If one is interested in colonialism as an enterprise begun by adventurers and entrepreneurs which degenerated into the normality of empire and administration, there are few characters whose careers illustrate this more entertainingly than Martin's. Thomas Munro of ryotwari fame, Mountstuart Elphinstone of Elphinstone College, Colonel Sleeman who slaughtered the Thugs, Lawrence of the Lucknow siege and William Hodson of Hodson's Horse are collectively less interesting than the singular Claude Martin.

Much of the credit for this goes to Martin's biographer, Dr. Llewellyn-Jones, all of whose books centre on the architecture and culture of colonial Lucknow. Her biography of Martin, in particular, manages to combine solid academic research with an admirable prose style.

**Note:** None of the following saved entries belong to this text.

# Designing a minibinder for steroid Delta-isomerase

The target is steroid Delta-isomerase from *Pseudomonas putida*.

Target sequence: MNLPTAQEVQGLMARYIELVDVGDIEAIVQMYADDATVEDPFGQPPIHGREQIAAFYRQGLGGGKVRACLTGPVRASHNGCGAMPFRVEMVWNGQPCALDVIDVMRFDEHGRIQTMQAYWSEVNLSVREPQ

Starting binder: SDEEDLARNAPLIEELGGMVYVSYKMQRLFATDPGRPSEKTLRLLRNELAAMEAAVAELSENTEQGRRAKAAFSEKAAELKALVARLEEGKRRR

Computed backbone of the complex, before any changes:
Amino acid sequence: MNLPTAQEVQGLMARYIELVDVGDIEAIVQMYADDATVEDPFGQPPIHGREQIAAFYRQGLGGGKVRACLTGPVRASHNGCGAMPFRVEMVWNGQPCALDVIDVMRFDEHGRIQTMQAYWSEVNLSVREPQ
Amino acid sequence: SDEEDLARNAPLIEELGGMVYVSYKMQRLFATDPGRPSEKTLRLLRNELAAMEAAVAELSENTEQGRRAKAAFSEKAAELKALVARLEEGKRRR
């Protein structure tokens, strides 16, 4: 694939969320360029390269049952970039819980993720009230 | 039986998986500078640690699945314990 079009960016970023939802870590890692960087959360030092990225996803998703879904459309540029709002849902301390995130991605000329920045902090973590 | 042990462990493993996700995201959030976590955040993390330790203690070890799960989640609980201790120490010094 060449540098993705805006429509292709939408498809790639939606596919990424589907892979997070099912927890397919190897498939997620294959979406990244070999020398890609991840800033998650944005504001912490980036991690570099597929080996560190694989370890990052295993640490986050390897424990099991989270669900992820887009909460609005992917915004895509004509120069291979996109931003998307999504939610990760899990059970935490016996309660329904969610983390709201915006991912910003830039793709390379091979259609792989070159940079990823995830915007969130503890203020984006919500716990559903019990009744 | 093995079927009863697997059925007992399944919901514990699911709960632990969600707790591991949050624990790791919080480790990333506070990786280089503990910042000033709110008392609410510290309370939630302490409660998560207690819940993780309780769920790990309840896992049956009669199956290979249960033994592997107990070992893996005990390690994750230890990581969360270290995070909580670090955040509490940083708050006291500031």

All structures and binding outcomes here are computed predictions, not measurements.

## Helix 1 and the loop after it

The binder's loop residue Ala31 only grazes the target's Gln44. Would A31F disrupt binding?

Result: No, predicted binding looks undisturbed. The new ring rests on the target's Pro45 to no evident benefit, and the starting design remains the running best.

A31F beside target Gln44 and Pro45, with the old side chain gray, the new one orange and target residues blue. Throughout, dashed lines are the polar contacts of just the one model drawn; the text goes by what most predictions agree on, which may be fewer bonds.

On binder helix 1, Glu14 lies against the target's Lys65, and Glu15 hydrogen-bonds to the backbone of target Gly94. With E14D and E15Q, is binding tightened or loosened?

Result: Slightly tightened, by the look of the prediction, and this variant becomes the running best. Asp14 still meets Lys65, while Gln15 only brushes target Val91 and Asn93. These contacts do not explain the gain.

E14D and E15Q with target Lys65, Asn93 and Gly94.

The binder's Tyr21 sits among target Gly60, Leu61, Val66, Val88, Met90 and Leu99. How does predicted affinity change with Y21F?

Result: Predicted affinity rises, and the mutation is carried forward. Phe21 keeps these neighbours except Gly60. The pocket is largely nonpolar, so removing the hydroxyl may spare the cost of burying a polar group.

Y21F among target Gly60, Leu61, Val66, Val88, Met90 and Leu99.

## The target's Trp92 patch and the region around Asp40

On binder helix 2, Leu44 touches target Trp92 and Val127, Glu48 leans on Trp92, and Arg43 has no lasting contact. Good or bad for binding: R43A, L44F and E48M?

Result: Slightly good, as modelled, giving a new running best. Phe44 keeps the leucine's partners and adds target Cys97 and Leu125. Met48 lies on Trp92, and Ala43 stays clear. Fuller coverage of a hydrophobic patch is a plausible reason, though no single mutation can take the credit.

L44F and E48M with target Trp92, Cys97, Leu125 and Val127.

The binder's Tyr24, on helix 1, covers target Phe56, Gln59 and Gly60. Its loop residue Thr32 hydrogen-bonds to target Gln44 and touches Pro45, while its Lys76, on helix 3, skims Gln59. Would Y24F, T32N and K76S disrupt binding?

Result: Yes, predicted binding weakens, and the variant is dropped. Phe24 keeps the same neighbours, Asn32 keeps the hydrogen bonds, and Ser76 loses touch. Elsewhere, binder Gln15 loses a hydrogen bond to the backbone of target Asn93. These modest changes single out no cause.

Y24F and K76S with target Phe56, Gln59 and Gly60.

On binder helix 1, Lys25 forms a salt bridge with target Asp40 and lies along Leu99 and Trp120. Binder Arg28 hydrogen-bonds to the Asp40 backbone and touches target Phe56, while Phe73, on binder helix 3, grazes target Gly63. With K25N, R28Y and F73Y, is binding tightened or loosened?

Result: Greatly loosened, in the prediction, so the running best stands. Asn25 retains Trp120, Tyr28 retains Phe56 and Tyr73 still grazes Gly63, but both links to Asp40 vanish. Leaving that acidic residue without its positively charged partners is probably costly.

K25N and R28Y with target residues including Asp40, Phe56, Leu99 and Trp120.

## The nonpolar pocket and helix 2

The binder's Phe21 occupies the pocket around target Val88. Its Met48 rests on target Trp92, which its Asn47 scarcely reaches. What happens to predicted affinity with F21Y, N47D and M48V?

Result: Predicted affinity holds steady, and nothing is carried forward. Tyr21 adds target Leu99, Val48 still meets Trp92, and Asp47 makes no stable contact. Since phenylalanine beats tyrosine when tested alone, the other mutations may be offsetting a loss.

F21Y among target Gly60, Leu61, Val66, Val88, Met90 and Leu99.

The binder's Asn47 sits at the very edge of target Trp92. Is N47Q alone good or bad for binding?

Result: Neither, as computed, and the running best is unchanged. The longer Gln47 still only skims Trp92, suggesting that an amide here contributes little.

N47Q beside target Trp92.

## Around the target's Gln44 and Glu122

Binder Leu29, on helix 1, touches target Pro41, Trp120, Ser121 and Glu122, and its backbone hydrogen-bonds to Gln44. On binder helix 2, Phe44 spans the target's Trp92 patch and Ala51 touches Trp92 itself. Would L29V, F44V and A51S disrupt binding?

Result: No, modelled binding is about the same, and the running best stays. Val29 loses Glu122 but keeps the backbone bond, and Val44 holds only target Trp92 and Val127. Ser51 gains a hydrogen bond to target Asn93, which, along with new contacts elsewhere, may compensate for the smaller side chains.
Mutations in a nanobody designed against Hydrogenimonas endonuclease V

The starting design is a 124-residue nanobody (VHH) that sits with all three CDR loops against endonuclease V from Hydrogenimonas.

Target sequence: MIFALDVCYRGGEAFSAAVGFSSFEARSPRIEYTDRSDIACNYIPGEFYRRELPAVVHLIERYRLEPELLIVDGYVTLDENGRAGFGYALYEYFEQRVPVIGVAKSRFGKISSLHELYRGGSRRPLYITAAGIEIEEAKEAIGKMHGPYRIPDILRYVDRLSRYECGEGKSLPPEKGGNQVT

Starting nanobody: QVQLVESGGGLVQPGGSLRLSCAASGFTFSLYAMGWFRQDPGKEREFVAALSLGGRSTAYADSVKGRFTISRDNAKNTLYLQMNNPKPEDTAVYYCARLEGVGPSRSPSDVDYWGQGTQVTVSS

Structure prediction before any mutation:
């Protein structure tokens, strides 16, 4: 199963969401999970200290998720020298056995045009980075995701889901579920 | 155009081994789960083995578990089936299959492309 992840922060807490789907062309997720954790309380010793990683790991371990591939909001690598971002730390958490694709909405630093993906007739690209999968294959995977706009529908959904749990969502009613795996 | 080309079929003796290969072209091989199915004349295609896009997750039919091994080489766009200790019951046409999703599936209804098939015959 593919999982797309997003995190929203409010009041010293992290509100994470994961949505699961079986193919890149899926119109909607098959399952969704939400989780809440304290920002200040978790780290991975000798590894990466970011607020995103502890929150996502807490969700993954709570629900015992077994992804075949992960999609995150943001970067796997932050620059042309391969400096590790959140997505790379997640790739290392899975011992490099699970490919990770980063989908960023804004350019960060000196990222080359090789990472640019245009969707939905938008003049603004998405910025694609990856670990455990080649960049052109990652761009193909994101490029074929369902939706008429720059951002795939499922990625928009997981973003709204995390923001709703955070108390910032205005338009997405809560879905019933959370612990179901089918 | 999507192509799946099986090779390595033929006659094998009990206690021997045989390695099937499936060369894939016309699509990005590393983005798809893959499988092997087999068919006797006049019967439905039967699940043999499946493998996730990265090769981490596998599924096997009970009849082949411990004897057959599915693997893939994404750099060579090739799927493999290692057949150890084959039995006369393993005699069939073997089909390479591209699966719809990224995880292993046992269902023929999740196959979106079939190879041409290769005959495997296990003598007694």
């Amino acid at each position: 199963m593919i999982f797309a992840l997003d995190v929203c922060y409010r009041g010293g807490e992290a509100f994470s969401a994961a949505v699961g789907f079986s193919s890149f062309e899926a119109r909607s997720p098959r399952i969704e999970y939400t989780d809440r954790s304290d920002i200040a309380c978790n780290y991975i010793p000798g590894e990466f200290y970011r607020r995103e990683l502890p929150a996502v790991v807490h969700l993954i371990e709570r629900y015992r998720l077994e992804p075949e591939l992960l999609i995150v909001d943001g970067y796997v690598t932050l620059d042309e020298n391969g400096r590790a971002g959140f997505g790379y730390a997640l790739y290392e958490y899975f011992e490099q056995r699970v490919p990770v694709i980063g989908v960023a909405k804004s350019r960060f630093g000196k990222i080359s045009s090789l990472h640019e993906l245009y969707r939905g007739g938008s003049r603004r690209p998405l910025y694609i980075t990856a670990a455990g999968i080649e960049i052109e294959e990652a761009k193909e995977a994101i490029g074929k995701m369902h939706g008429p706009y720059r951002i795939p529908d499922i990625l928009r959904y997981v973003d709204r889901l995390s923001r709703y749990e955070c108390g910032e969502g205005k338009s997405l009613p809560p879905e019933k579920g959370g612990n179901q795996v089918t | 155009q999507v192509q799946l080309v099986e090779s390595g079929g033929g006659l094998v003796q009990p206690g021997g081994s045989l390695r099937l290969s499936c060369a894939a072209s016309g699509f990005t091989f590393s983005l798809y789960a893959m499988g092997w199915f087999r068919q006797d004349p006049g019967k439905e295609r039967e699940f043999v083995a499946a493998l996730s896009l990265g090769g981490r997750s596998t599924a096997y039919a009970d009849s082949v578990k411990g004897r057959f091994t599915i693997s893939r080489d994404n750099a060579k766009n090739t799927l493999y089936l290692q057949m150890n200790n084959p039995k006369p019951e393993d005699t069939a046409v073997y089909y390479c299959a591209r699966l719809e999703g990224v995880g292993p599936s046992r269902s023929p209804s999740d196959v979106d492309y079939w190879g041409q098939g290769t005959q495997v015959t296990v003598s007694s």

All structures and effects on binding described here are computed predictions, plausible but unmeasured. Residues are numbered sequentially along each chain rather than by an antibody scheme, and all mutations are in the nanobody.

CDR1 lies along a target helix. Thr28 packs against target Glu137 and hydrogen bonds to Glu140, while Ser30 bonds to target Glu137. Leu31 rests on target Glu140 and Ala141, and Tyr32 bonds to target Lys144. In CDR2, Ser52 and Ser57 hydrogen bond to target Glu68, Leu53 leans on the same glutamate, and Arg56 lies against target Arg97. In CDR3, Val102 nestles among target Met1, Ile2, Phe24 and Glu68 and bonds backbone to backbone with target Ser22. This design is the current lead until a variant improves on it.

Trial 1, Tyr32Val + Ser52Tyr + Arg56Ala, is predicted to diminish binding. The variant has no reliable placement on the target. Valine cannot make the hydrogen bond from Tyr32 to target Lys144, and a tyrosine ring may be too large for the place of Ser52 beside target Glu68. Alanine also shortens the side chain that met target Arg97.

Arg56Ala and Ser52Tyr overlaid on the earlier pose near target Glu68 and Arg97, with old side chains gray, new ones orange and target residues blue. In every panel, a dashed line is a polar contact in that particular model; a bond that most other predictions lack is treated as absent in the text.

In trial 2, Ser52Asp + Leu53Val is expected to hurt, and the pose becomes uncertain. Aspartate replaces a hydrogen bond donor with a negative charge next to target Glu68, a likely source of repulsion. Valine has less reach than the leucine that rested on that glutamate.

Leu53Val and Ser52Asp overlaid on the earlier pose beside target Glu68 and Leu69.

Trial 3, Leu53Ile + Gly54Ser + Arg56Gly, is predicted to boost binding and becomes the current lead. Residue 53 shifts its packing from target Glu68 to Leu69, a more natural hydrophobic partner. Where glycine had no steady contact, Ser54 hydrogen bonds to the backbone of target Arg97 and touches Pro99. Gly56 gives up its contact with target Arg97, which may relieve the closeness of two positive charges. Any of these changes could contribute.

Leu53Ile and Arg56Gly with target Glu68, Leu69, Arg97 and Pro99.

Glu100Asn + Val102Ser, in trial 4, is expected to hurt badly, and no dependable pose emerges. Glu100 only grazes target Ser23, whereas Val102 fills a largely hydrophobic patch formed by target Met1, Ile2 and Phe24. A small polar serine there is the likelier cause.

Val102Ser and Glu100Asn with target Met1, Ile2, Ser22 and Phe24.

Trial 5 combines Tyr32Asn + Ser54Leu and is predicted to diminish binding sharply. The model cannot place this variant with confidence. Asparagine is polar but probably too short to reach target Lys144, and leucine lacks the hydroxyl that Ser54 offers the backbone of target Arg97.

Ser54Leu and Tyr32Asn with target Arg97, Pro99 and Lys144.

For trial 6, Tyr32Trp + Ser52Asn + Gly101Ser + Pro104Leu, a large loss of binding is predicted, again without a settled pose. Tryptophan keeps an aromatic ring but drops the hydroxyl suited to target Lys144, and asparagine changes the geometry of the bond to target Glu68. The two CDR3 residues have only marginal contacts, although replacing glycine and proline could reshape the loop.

Martin was born in 1735 in the French town of Lyon. His family was middle class and several of its members seem to have made their living by manufacturing vinegar, mustard and brandy. Claude branched out into the silk trade after a short education in which he showed an aptitude for physics and mathematics. The decision to take to yarn was not a happy one. The trade soon fell into a slump and Martin was forced to sign up as a common recruit with the French East India Company. When his Catholic mother heard of his resolution to seek his fortune among the heathens of India, she boxed his ears, gave him some money, and warned: "Don't come back unless you're in a carriage." Martin never saw her again; he never went back to France. Although he had every intention, when he set out, of going back home a nabob, news of the French Revolution and perhaps the fear of losing what he had amassed while away were factors which made him decide against a long and uncertain voyage back. He is entombed below the last, and finest, of his buildings in Lucknow.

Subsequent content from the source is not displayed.